- [DATA SUPPLIED]

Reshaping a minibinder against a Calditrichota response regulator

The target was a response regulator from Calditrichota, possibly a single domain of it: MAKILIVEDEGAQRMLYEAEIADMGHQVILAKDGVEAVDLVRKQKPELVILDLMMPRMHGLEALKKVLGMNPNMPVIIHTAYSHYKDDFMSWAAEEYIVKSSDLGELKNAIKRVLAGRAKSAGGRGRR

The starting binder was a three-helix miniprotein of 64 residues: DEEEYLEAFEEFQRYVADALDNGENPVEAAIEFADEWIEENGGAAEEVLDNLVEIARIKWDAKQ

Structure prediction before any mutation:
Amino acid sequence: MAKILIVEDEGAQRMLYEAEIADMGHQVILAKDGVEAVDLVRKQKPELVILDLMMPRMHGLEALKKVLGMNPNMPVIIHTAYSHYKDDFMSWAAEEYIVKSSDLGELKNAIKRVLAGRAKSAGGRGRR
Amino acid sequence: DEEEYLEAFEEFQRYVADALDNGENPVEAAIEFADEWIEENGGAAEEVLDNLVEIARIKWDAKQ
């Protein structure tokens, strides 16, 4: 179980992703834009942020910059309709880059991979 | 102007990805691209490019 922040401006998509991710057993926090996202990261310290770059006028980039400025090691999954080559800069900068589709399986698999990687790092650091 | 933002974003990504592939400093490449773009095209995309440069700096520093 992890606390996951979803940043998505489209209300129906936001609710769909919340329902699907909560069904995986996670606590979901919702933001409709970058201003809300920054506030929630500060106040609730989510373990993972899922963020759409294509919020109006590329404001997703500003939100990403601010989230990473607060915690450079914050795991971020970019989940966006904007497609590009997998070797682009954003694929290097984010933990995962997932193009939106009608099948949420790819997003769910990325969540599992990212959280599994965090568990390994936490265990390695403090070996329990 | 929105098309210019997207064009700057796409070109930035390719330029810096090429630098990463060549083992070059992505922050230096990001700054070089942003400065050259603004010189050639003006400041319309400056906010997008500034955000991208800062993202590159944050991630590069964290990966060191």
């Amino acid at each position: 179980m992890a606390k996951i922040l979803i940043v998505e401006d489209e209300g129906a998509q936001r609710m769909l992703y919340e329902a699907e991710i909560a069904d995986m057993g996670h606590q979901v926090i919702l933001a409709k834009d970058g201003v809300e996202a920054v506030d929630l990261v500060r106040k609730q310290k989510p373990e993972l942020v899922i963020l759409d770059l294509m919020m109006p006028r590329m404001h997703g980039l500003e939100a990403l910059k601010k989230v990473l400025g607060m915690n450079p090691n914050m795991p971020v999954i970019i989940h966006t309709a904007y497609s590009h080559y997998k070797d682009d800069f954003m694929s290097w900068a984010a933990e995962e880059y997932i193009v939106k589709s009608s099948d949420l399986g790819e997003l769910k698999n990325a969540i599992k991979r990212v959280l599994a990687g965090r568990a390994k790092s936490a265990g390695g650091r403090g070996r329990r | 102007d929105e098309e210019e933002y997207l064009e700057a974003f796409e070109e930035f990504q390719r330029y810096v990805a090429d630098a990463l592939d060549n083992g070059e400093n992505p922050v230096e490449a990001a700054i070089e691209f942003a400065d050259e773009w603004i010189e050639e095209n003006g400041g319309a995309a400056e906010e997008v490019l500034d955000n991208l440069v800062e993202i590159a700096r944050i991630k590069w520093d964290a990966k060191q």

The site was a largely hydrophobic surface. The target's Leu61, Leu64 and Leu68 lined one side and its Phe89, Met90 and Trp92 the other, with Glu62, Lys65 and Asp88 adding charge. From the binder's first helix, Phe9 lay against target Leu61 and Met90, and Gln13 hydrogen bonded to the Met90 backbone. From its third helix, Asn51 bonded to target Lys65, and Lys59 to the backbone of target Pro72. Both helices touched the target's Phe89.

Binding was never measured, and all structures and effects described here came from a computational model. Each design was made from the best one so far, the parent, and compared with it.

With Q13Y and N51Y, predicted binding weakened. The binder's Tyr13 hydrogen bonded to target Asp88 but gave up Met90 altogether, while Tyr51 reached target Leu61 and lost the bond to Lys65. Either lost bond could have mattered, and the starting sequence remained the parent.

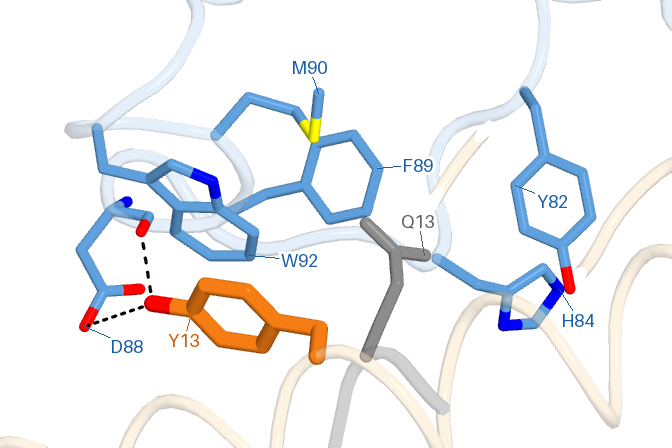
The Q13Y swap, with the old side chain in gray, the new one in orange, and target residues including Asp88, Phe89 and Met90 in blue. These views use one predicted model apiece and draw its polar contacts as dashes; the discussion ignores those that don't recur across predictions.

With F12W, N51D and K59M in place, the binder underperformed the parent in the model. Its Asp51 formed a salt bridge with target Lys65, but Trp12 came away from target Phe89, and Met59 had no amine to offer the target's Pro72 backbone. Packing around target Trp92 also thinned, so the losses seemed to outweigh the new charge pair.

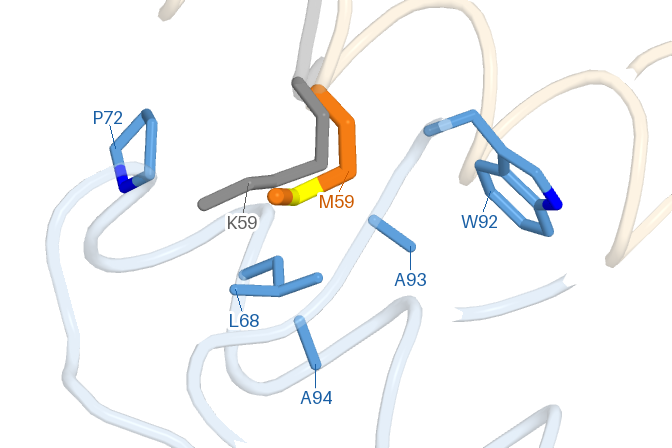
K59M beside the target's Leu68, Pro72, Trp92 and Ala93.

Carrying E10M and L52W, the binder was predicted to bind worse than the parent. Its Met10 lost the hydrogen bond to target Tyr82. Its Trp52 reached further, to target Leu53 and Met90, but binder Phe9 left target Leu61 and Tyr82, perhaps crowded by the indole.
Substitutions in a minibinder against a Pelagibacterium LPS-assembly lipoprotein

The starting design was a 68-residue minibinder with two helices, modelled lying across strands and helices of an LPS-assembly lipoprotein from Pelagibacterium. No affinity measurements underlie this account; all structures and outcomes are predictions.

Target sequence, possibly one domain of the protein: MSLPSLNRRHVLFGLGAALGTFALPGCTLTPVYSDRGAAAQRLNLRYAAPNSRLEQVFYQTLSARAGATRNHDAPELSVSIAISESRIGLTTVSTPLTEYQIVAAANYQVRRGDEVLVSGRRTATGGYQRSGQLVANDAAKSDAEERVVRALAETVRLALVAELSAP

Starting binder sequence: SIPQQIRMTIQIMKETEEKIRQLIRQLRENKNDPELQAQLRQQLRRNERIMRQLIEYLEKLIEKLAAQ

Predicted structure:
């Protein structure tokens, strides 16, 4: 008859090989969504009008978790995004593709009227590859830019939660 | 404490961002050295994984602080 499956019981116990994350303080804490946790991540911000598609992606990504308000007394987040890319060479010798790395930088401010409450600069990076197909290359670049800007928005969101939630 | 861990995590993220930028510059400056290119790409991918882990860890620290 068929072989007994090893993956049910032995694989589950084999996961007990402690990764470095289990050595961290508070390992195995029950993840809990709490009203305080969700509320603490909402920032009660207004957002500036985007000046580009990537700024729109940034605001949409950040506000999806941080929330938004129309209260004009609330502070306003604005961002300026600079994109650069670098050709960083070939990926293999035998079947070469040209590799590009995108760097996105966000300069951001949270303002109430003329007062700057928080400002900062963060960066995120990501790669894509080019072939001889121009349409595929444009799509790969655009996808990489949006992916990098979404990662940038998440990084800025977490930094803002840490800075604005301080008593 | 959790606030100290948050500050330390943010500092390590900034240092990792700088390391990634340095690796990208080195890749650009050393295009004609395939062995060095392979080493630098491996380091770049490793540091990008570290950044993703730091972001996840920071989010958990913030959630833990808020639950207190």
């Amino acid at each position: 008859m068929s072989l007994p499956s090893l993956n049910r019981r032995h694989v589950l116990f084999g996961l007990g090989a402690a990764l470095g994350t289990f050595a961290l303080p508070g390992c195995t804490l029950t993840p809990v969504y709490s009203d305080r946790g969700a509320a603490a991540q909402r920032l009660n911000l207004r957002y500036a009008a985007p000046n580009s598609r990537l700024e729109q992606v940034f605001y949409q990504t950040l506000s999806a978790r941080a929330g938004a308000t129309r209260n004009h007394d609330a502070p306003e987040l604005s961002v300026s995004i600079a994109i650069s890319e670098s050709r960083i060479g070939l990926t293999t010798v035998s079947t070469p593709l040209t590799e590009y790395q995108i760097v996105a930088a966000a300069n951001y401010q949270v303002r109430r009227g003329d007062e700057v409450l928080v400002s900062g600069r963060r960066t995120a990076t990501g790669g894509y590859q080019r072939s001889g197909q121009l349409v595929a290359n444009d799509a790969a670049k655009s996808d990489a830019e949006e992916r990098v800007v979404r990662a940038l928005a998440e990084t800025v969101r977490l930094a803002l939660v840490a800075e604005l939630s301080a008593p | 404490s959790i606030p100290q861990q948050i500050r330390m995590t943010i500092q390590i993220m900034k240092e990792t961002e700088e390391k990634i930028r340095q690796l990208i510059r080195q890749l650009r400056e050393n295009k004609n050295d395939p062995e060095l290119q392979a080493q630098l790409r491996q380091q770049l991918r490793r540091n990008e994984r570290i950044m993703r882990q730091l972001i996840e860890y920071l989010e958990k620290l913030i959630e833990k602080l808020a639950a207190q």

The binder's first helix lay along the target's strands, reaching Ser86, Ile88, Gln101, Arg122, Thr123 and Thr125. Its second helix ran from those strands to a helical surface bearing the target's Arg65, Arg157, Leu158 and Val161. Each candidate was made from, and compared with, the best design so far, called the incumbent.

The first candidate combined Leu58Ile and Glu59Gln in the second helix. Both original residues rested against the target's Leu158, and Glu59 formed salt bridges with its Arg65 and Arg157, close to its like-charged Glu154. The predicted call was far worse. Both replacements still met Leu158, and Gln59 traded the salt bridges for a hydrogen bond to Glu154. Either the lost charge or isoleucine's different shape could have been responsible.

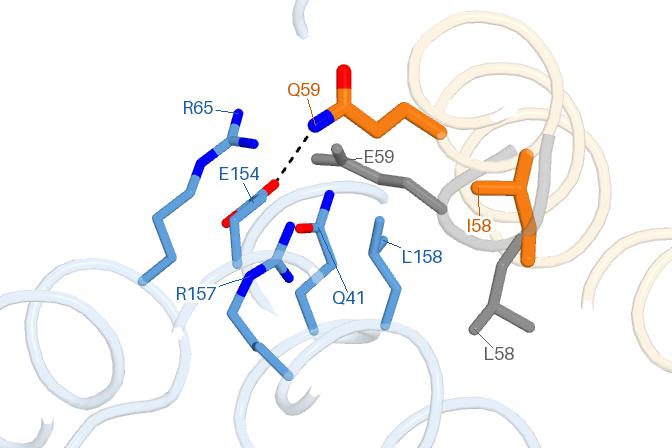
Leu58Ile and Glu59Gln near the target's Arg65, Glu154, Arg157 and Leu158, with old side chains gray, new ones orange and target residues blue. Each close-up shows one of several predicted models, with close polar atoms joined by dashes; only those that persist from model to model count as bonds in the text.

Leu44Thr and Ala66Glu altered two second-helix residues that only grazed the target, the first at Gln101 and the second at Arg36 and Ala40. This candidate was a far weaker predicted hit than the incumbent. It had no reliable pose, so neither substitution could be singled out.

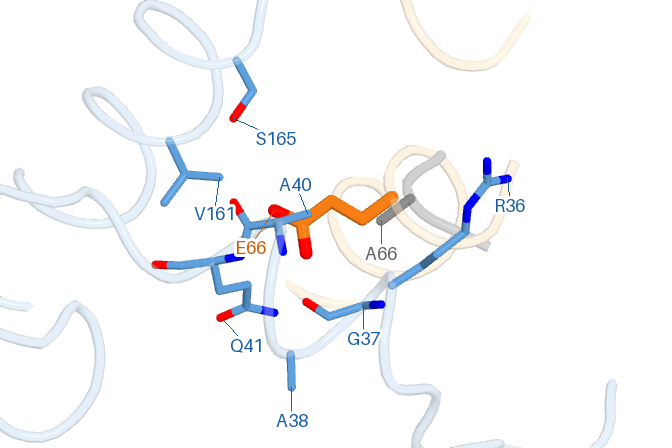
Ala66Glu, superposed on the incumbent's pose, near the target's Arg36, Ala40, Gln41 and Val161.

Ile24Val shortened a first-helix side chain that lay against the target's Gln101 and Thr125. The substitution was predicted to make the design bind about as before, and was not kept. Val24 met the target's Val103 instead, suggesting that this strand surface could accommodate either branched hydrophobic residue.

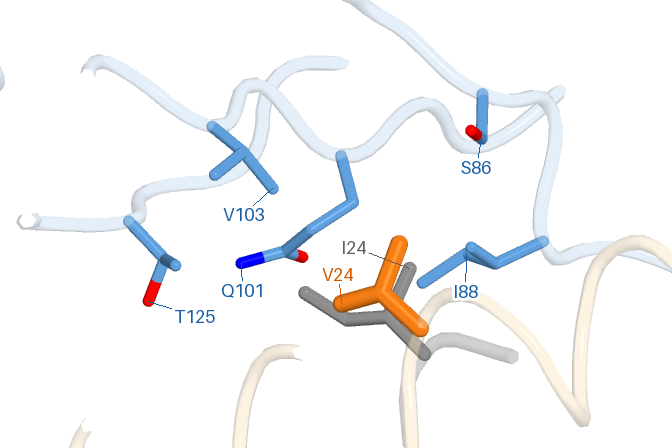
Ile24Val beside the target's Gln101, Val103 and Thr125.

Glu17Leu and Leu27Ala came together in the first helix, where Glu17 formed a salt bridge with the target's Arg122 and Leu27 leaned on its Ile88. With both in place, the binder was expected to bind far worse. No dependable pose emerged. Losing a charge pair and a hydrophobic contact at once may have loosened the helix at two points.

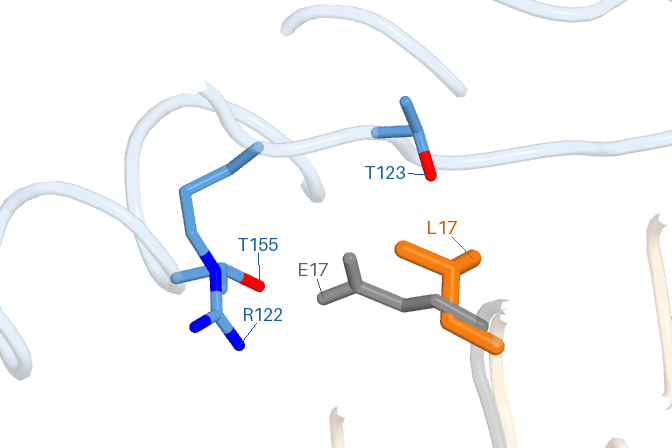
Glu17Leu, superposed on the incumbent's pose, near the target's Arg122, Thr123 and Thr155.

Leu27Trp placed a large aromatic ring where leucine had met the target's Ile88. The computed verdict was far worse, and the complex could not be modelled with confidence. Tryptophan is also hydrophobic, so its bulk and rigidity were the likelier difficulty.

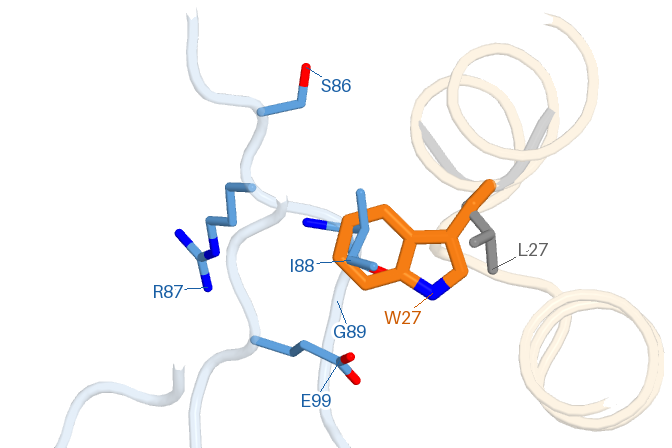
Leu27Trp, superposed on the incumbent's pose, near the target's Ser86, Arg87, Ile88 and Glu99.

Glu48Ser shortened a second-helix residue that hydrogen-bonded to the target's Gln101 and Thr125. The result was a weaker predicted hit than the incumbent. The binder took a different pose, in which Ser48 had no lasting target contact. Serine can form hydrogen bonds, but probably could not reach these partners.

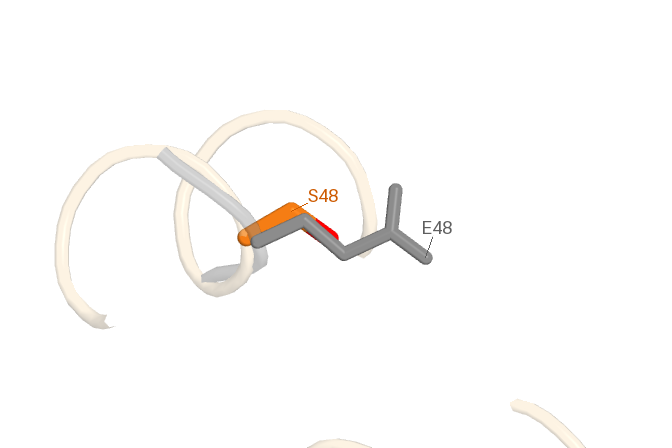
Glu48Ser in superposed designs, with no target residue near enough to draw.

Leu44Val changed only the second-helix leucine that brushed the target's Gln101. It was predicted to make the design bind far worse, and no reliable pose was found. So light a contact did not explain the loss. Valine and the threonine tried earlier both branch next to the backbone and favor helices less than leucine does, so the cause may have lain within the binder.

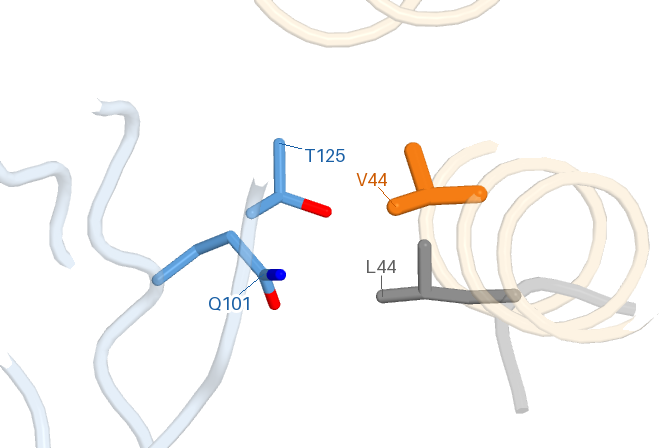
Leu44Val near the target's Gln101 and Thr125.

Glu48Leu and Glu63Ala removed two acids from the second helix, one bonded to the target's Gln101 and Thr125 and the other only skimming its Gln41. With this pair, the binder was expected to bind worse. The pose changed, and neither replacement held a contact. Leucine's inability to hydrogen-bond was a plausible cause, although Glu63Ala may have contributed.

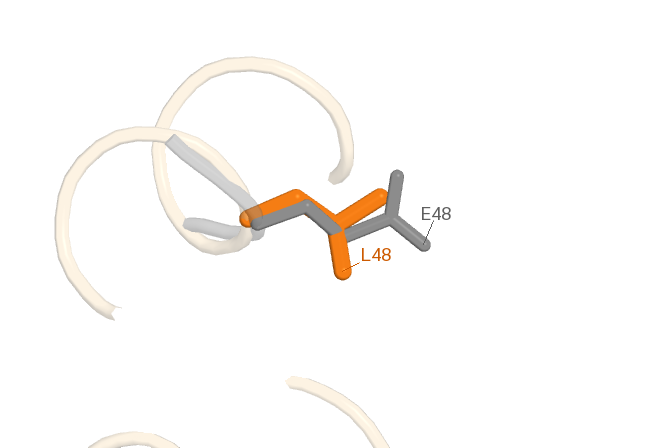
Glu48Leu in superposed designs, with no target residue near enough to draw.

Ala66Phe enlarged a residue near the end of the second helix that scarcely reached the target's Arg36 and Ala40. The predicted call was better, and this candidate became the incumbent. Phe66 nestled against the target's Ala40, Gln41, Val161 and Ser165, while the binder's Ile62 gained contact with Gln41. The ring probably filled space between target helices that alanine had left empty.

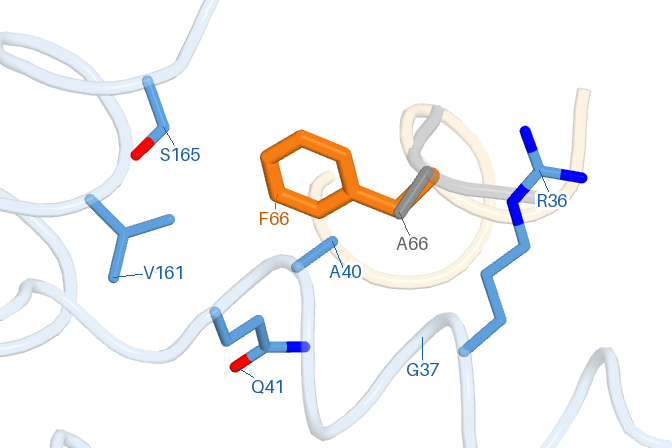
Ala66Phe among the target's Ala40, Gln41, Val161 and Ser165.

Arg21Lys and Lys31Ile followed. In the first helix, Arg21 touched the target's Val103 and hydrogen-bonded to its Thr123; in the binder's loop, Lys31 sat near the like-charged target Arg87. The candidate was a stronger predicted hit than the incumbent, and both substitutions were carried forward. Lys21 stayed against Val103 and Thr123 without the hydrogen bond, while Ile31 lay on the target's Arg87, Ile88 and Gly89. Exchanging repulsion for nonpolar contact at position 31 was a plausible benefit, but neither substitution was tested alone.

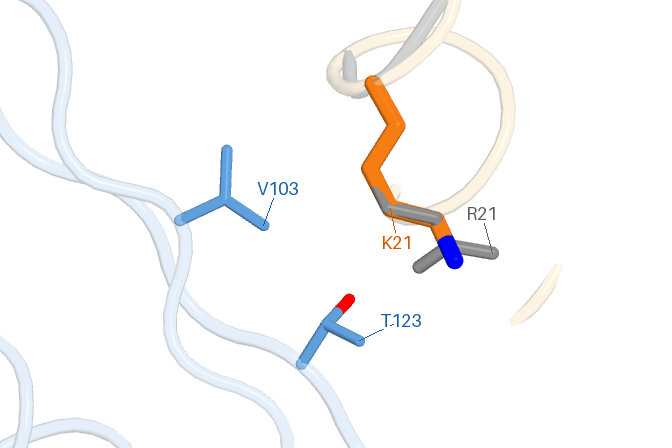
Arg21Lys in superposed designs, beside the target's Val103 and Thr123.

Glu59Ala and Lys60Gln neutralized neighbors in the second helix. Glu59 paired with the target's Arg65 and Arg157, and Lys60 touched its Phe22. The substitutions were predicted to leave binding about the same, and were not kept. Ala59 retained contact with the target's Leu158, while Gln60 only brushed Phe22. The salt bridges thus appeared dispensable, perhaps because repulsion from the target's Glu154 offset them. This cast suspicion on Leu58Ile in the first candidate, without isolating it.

- [TRY IT]
Copy only the lines above from the one containing "Leu27Trp placed a" through the one containing "Leu27Trp, superposed on", both included. Leave out the pictures.

- [EXERCISE SOLUTION]
Leu27Trp placed a large aromatic ring where leucine had met the target's Ile88. The computed verdict was far worse, and the complex could not be modelled with confidence. Tryptophan is also hydrophobic, so its bulk and rigidity were the likelier difficulty.

Leu27Trp, superposed on the incumbent's pose, near the target's Ser86, Arg87, Ile88 and Glu99.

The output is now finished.